What Is Crystalline Silica?
Silica is a naturally occurring mineral that makes up about 12% of the earth’s crust, most often in the form of quartz. When quartz and other silica-containing rocks are ground into dust, the crystalline particles can be inhaled and, over time, cause severe health problems like chronic silicosis and lung cancer.
Silica is a danger to workers in general industry, construction, and maritime jobs.
Key Provisions in the OSHA Silica Rulemaking
To protect employees from the hazards of silica exposure, OSHA’s rulemaking lowers the permissible exposure limit (PEL) for respirable crystalline silica to 50 micrograms per cubic meter of air, averaged over an 8-hour shift.
In addition, the new rule requires employers to use engineering controls like water or ventilation to limit work exposure and to provide respirators when engineering controls are not adequate to limit exposure below the new PEL.
Further, employers must:
- Limit worker access to high-exposure areas,
- Develop a written exposure control plan,
- Offer medical exams and information to highly exposed workers, and
- Train workers on risks of silica inhalation and how to limit exposure.
How “Long Awaited” Was This Silica Rulemaking?
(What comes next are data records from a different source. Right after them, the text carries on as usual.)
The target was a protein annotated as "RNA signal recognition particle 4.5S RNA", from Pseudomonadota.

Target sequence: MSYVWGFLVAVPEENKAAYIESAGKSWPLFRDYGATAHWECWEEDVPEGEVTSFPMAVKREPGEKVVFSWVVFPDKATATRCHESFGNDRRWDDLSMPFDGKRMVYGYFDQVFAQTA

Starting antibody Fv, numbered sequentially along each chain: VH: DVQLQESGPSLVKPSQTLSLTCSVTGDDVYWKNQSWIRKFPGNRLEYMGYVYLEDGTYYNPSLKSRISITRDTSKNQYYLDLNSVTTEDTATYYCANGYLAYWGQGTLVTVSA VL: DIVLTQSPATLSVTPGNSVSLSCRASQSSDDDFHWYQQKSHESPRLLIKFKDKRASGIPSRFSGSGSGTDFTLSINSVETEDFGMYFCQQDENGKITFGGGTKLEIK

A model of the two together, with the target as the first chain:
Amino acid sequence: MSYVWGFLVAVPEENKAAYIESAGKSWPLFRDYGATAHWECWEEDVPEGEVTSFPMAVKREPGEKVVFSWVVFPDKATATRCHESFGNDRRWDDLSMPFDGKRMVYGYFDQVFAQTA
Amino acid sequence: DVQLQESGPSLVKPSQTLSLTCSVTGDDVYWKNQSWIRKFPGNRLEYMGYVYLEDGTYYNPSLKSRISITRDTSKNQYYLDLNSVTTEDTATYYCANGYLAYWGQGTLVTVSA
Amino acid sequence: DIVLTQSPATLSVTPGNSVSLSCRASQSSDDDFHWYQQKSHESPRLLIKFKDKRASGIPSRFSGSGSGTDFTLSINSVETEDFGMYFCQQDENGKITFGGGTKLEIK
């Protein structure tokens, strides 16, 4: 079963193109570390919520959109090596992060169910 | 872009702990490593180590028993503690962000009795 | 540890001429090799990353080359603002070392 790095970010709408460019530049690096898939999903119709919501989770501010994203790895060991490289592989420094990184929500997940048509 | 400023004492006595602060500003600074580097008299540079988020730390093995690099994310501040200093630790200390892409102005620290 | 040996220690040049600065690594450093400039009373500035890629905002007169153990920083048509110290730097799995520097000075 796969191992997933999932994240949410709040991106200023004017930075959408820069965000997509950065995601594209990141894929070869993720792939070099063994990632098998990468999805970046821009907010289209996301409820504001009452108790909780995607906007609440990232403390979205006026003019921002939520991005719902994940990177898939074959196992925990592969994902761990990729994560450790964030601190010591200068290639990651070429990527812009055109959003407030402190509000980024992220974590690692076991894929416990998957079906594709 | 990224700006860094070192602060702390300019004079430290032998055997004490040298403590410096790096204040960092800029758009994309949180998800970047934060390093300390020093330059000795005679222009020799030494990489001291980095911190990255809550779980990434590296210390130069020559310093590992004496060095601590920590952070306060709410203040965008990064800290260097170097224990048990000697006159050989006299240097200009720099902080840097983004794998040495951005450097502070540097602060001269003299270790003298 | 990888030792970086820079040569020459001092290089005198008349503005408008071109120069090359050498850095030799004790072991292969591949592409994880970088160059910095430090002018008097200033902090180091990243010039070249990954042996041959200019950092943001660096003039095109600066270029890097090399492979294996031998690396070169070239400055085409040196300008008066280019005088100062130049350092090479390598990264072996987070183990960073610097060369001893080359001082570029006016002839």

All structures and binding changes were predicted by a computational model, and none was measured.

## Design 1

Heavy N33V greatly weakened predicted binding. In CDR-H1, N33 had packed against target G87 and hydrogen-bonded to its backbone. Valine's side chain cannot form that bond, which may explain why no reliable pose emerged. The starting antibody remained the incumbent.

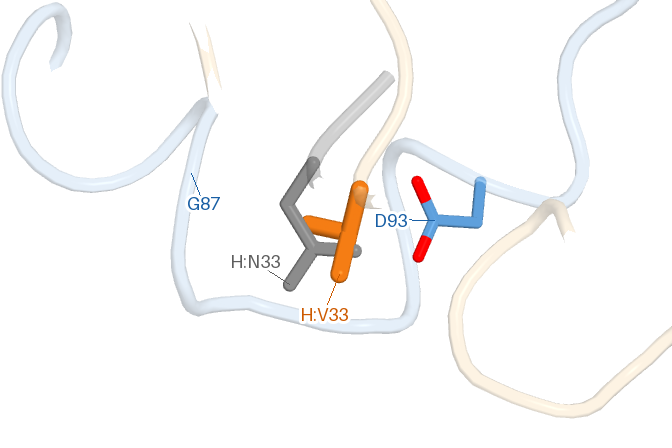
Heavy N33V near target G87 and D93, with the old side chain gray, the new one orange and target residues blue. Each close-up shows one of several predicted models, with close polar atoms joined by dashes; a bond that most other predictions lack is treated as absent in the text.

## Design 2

- The current iteration of this rule was proposed in September 2013.
- OSHA’s intention to create a silica rule has been outlined in the Agency’s “Unified Agenda” since at least 1997.
- Here’s a Department of Labor video about the dangers of Silicosis released in 1938: https://www.youtube.com/watch?v=pHwvKKQ5WtI
- The video above was created after a 1935 congressional subcommittee determined that as many as 700 workers on a Union Carbide project, Hawks Nest Tunnel in Charlottesville, VA, had died due to silicosis.
- Many sources also say that the hazards of breathing silica dust have been known since the days of ancient Greece.
The Final Rule will take effect on June 23, 2016. Construction industry employers must be in compliance with the new standard by June 23, 2017.
General industry and maritime workplaces must be in compliance with the new worker exposure rules for crystalline silica by June 23, 2018.
For hydraulic fracturing operations, all provisions of the new silica rule become effective June 23, 2018, except the engineering controls requirements, which have a deadline for compliance of June 23, 2021.